# PROVIDED RECORDS
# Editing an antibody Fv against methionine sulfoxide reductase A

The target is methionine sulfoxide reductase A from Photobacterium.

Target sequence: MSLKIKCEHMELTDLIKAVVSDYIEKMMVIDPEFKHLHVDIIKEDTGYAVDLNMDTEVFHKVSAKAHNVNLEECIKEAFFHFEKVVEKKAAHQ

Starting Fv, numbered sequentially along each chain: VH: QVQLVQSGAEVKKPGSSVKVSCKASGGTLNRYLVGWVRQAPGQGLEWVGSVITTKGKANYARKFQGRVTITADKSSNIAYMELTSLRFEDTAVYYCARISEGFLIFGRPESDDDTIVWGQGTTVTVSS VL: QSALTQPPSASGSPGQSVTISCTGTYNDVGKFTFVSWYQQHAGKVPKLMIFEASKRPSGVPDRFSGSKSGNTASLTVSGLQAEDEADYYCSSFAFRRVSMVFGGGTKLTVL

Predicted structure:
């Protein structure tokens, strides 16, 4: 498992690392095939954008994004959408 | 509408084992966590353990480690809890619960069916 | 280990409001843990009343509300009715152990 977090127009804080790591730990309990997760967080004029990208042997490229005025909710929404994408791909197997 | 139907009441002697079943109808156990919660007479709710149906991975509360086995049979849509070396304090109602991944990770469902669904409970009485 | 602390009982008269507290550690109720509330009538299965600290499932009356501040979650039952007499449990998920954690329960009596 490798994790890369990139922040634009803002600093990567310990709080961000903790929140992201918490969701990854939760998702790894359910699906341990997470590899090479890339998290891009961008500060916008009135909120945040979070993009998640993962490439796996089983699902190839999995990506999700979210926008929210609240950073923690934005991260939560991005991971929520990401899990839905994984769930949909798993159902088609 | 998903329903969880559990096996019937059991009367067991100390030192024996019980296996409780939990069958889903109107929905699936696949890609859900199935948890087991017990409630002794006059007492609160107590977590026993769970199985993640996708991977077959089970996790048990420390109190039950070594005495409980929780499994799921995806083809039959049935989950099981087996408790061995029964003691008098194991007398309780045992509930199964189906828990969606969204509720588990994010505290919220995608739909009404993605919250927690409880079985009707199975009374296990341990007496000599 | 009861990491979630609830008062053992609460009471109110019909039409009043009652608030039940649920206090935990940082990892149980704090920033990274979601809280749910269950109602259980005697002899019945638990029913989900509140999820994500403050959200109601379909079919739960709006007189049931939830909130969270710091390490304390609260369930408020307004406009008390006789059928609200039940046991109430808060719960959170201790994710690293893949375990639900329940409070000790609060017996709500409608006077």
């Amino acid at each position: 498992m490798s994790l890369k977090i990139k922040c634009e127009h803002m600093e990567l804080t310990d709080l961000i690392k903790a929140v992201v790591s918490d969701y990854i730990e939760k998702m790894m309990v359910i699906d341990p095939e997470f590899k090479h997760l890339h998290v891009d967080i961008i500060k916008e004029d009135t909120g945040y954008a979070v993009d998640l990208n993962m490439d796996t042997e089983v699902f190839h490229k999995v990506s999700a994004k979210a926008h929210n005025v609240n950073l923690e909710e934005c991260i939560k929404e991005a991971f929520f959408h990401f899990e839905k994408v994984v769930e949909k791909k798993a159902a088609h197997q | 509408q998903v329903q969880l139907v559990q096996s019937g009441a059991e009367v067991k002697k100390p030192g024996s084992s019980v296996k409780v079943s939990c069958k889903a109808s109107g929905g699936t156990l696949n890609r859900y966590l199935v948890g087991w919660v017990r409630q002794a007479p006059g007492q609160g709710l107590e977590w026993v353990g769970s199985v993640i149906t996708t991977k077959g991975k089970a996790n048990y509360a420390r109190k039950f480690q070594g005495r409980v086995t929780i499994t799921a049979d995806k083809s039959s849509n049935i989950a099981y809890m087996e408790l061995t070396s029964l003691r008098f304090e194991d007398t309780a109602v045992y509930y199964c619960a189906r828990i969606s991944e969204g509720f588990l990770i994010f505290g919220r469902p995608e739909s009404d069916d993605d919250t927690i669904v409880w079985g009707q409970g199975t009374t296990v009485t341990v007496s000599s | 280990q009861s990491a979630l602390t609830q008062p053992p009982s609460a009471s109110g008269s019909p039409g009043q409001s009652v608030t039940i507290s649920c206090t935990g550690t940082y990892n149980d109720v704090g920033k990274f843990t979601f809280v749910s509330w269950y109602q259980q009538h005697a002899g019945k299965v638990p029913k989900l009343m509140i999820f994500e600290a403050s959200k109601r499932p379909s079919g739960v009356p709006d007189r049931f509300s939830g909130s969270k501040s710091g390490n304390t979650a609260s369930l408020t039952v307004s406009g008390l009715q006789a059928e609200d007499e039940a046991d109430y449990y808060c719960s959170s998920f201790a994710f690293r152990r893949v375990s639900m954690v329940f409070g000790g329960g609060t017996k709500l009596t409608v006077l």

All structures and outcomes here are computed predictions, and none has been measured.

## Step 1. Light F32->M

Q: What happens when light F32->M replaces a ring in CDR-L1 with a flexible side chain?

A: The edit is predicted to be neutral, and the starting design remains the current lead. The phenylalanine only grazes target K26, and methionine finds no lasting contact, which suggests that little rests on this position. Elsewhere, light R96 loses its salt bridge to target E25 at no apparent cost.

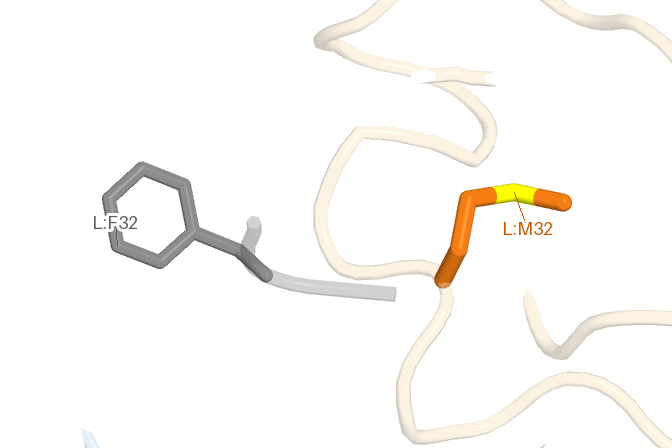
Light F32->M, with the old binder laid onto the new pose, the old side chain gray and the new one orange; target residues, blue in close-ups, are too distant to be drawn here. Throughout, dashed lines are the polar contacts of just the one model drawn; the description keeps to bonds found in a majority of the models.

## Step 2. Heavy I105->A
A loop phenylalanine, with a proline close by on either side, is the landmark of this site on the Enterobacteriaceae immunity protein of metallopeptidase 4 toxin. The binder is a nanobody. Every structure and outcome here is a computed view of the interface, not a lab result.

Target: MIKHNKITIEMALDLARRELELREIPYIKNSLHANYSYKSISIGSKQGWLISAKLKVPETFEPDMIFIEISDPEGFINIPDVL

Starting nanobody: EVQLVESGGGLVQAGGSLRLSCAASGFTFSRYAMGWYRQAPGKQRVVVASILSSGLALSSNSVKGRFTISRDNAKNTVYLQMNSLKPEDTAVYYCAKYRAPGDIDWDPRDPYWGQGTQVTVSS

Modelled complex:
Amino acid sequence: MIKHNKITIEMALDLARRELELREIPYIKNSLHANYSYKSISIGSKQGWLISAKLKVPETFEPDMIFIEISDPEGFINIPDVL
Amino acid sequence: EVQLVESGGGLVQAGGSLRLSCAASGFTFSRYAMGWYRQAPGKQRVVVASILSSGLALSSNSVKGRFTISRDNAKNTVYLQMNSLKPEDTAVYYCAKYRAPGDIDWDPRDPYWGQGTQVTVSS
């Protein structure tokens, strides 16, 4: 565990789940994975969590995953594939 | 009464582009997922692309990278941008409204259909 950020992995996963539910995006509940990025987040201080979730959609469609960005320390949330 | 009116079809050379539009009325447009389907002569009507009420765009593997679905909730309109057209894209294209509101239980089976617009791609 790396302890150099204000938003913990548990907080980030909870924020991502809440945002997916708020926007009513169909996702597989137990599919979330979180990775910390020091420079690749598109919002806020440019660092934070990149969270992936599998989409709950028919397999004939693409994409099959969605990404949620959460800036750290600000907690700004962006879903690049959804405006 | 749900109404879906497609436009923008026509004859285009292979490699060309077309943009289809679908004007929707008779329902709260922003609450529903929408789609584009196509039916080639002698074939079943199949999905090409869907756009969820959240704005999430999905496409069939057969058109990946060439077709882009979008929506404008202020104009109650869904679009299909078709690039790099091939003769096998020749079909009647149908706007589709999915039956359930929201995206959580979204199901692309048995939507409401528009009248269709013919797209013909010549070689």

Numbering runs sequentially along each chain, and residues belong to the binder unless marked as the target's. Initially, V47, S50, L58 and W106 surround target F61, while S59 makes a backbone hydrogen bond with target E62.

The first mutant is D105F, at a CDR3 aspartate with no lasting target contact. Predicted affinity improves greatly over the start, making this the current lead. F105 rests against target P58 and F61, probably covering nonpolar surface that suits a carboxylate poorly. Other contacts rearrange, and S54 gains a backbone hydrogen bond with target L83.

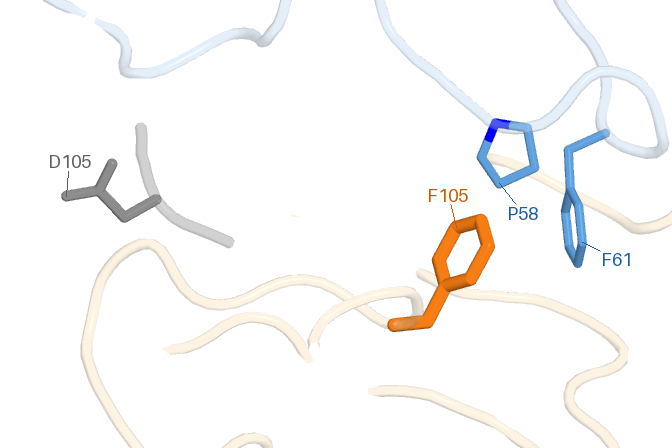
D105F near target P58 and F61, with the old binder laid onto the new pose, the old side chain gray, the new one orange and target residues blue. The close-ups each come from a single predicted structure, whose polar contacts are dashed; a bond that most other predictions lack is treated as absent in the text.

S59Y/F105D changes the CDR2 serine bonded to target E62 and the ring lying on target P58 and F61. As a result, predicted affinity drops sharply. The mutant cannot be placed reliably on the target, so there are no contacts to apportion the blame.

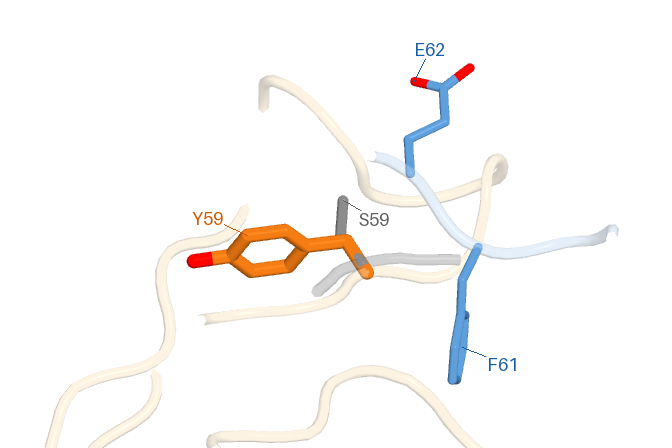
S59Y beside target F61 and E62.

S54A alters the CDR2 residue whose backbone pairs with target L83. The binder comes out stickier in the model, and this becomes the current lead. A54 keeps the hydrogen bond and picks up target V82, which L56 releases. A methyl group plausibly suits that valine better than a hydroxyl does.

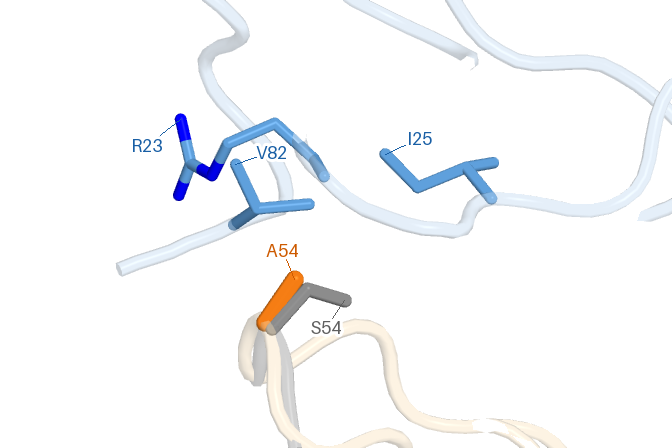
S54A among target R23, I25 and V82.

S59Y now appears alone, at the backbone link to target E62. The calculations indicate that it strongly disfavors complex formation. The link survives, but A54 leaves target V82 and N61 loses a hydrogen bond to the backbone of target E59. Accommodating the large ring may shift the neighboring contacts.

# YOUR OBJECTIVE
Take the entries above and return only the lines from the one with "All structures and" to the one with "A: The edit", both included, unchanged.

# ANSWER SPACE
All structures and outcomes here are computed predictions, and none has been measured.

## Step 1. Light F32->M

Q: What happens when light F32->M replaces a ring in CDR-L1 with a flexible side chain?

A: The edit is predicted to be neutral, and the starting design remains the current lead. The phenylalanine only grazes target K26, and methionine finds no lasting contact, which suggests that little rests on this position. Elsewhere, light R96 loses its salt bridge to target E25 at no apparent cost.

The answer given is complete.